The cosine function has its

• maximum value of '1' at \( \theta = 0 \) and \( \theta = 2\pi \)
• minimum value of '-1' at \( \theta = \pi \)
• values undefined or infinite at angles where cosine is zero, such as \( \theta = \frac{\pi}{2} \) and \( \theta = \frac{3\pi}{2} \).

This means that the secant function \( \sec \theta \):

• takes a value of '1' at \( \theta = 0 \) and \( \theta = 2\pi \)
• takes a value of '-1' at \( \theta = \pi \)
• becomes undefined at \( \theta = \frac{\pi}{2} \) and \( \theta = \frac{3\pi}{2} \)

The key point is understanding where the function becomes undefined, which will help in graph interpretation.

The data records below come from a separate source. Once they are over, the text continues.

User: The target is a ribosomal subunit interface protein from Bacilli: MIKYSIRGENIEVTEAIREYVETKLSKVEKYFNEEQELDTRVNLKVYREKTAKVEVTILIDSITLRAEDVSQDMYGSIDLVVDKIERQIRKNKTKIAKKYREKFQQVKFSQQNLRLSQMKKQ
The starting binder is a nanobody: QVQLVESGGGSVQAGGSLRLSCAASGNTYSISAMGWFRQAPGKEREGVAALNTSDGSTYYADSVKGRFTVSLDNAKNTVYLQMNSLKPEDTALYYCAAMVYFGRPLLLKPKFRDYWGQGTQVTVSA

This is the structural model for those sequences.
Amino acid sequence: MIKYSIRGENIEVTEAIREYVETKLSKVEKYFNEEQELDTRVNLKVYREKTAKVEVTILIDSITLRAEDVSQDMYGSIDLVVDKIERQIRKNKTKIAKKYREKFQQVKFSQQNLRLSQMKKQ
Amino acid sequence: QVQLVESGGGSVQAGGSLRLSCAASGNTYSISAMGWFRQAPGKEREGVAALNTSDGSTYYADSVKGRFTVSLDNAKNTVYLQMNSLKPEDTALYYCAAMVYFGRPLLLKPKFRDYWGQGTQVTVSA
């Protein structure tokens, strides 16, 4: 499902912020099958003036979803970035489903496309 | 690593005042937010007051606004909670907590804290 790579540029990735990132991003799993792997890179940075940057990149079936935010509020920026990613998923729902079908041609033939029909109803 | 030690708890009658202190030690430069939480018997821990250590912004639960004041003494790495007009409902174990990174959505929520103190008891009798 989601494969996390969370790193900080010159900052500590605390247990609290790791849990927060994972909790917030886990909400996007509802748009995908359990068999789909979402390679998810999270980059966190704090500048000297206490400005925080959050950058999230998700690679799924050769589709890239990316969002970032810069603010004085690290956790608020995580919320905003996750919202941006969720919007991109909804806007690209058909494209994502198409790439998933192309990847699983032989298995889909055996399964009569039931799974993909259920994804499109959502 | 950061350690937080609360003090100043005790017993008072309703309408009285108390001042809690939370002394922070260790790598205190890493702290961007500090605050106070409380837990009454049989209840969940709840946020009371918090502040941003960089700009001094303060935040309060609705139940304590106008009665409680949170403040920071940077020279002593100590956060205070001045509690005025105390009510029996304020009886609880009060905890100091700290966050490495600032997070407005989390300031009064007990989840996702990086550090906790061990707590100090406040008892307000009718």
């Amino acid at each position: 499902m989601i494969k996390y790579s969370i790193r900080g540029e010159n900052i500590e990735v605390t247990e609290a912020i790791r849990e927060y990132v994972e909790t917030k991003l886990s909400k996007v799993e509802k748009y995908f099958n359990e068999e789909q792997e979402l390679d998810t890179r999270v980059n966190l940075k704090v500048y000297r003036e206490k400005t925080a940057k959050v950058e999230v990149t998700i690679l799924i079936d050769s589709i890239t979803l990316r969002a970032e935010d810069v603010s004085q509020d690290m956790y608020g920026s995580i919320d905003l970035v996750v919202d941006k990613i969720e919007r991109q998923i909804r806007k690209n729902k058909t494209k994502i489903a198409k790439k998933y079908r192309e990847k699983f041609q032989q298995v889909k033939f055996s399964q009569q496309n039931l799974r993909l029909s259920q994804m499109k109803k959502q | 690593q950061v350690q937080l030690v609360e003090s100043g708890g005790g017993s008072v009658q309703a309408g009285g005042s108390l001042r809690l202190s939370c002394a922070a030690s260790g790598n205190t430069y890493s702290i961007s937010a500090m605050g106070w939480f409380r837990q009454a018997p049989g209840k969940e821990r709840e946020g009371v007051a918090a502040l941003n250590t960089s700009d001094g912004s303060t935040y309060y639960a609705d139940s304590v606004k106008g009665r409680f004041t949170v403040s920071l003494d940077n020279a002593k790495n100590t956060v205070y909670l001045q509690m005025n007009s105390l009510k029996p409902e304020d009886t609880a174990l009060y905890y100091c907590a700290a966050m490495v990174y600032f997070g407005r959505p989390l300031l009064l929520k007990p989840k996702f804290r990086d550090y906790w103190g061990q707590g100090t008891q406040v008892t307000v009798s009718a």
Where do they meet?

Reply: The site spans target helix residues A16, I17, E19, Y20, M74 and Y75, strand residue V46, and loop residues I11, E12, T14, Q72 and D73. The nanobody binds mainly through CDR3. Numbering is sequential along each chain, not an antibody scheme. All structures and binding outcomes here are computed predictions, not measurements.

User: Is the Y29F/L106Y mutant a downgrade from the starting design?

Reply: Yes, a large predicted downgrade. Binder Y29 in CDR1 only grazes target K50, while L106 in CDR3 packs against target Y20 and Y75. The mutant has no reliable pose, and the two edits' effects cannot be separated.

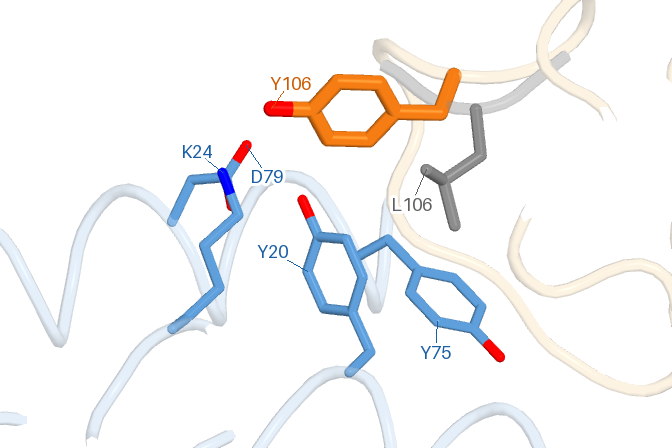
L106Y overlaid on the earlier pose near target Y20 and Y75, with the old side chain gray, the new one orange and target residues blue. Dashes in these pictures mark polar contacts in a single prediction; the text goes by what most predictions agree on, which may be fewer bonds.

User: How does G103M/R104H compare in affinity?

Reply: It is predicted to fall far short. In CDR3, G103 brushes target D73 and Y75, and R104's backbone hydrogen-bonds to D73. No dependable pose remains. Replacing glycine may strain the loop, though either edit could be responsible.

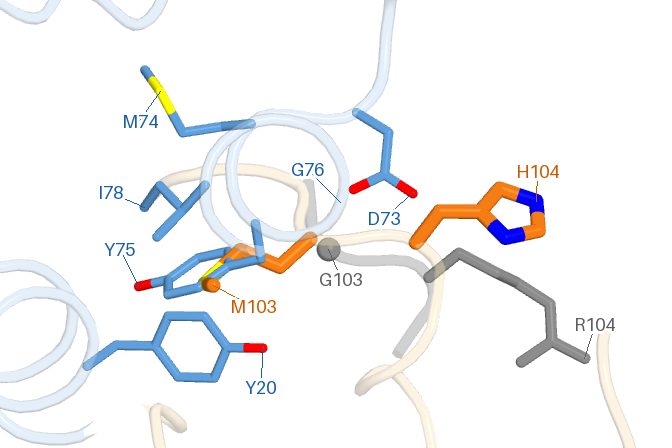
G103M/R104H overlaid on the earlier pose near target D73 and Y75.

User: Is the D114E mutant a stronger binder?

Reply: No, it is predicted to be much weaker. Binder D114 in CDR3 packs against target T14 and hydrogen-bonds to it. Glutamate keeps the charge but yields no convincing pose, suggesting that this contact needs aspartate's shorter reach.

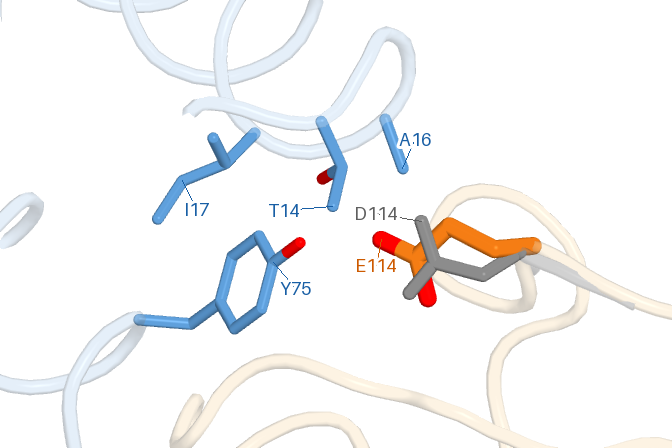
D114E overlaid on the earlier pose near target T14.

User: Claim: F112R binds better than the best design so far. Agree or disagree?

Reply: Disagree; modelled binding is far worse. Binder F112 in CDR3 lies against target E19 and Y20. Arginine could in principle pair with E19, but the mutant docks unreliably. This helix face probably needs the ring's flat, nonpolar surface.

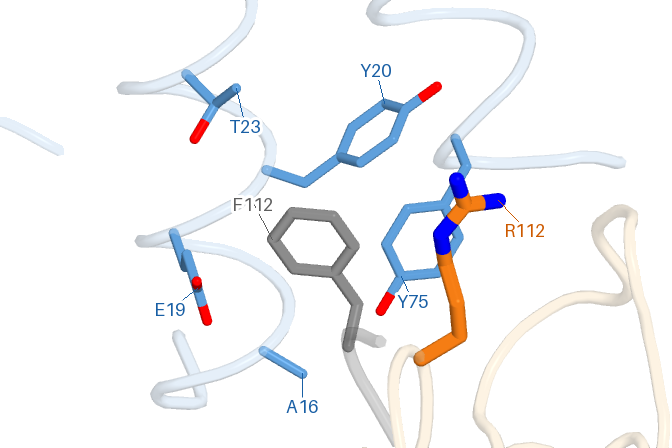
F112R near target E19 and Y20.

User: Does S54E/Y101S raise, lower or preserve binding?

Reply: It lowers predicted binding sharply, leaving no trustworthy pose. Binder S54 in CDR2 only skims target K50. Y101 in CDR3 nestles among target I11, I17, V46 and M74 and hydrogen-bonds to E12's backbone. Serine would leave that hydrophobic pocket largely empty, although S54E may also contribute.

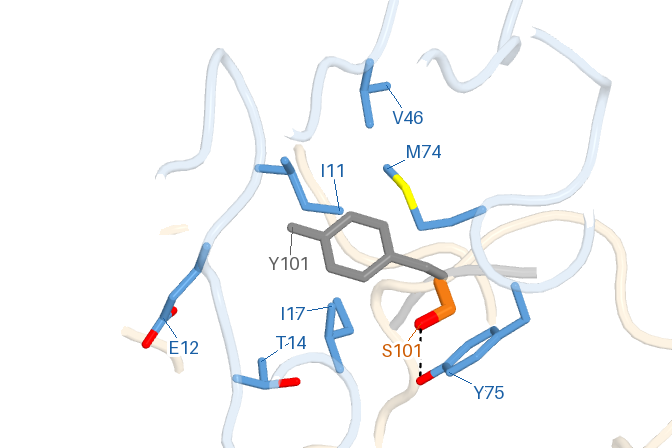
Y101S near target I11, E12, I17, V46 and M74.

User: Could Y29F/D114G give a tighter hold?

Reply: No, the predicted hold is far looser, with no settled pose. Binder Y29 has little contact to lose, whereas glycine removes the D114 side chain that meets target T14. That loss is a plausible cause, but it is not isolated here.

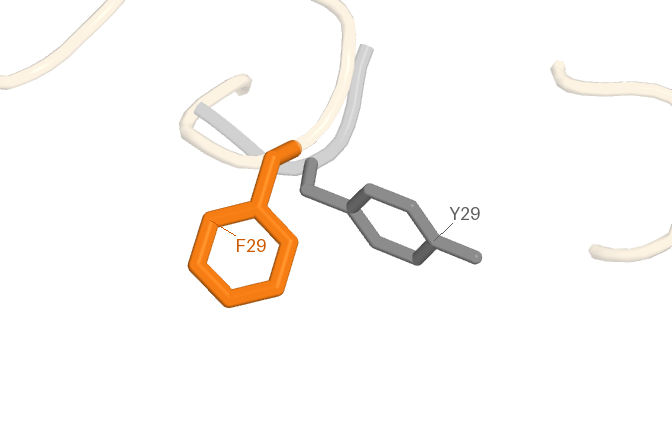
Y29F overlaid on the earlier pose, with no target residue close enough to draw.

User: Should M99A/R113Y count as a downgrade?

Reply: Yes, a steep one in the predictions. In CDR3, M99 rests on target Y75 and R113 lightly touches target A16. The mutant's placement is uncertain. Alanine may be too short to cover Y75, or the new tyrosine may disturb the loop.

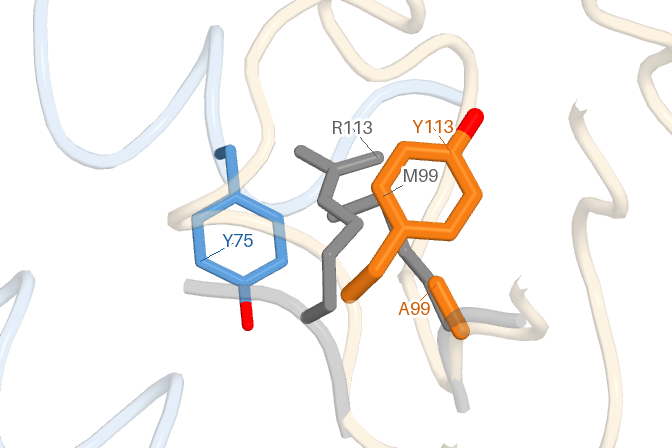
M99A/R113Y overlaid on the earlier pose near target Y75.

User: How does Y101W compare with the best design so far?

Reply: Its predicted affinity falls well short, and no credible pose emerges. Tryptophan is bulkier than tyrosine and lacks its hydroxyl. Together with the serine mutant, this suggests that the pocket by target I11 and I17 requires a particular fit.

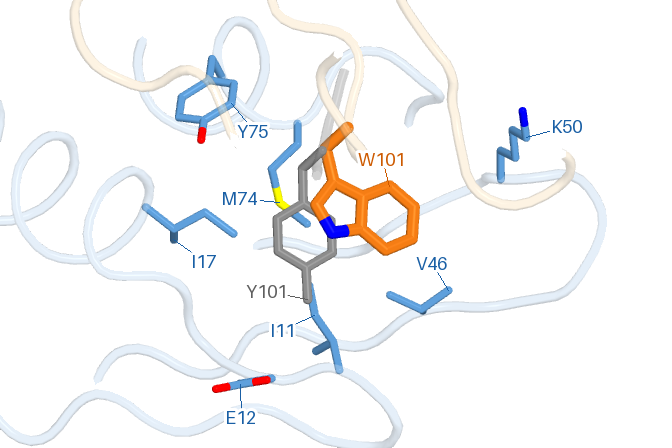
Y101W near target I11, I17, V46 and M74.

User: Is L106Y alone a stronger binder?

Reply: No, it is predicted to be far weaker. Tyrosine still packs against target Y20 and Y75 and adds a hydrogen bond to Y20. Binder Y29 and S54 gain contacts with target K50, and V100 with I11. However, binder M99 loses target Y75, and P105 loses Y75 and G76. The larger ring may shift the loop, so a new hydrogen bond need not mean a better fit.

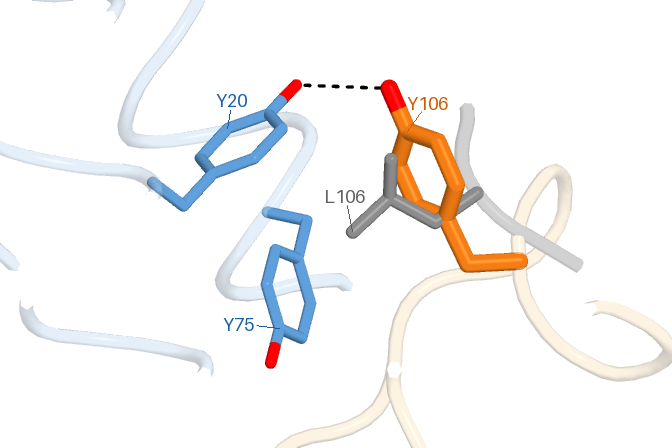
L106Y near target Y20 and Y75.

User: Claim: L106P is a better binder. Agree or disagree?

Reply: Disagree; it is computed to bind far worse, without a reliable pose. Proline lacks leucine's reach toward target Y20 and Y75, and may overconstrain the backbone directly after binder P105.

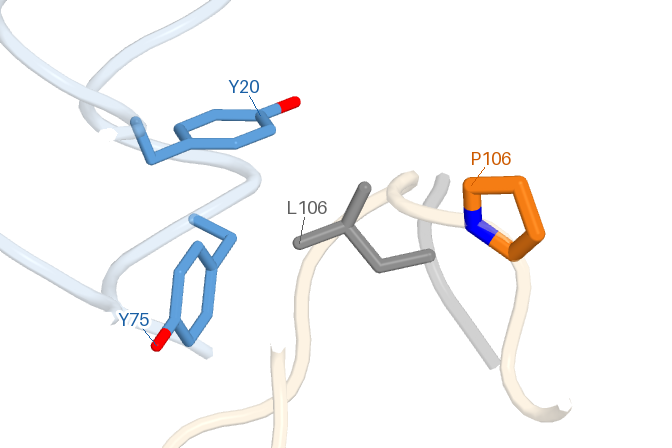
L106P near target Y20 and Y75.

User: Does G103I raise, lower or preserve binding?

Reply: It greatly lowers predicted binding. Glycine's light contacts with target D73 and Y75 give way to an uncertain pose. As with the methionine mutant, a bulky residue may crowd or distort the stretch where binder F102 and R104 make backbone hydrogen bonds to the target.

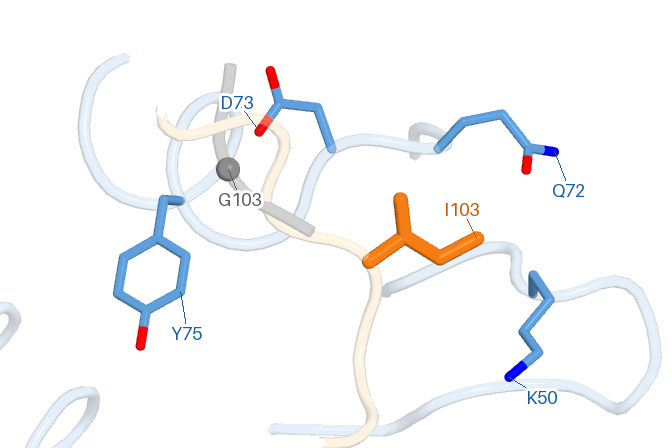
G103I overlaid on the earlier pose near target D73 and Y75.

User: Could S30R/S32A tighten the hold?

When plotting polar graphs, knowing these characteristics will aid in understanding the coordinates derived from polar equations that involve \( \sec \theta \). This ensures clear graph sketching and analysis of features like asymptotes.

The process of converting polar coordinates \((r, \theta)\) to Cartesian coordinates \((x, y)\) is often necessary to make graph sketching easier, especially for equations involving trigonometric functions like secant. Here's how the conversion works:

In the given polar equation \( r = 2 \sec \theta \), you can find the Cartesian equivalent by using the conversion formulas.

• \( x = r \cos \theta = 2 \sec \theta \cos \theta = 2 \)
• \( y = r \sin \theta = 2 \sec \theta \sin \theta \)
• This simplifies further to \( y = 2 \tan \theta \)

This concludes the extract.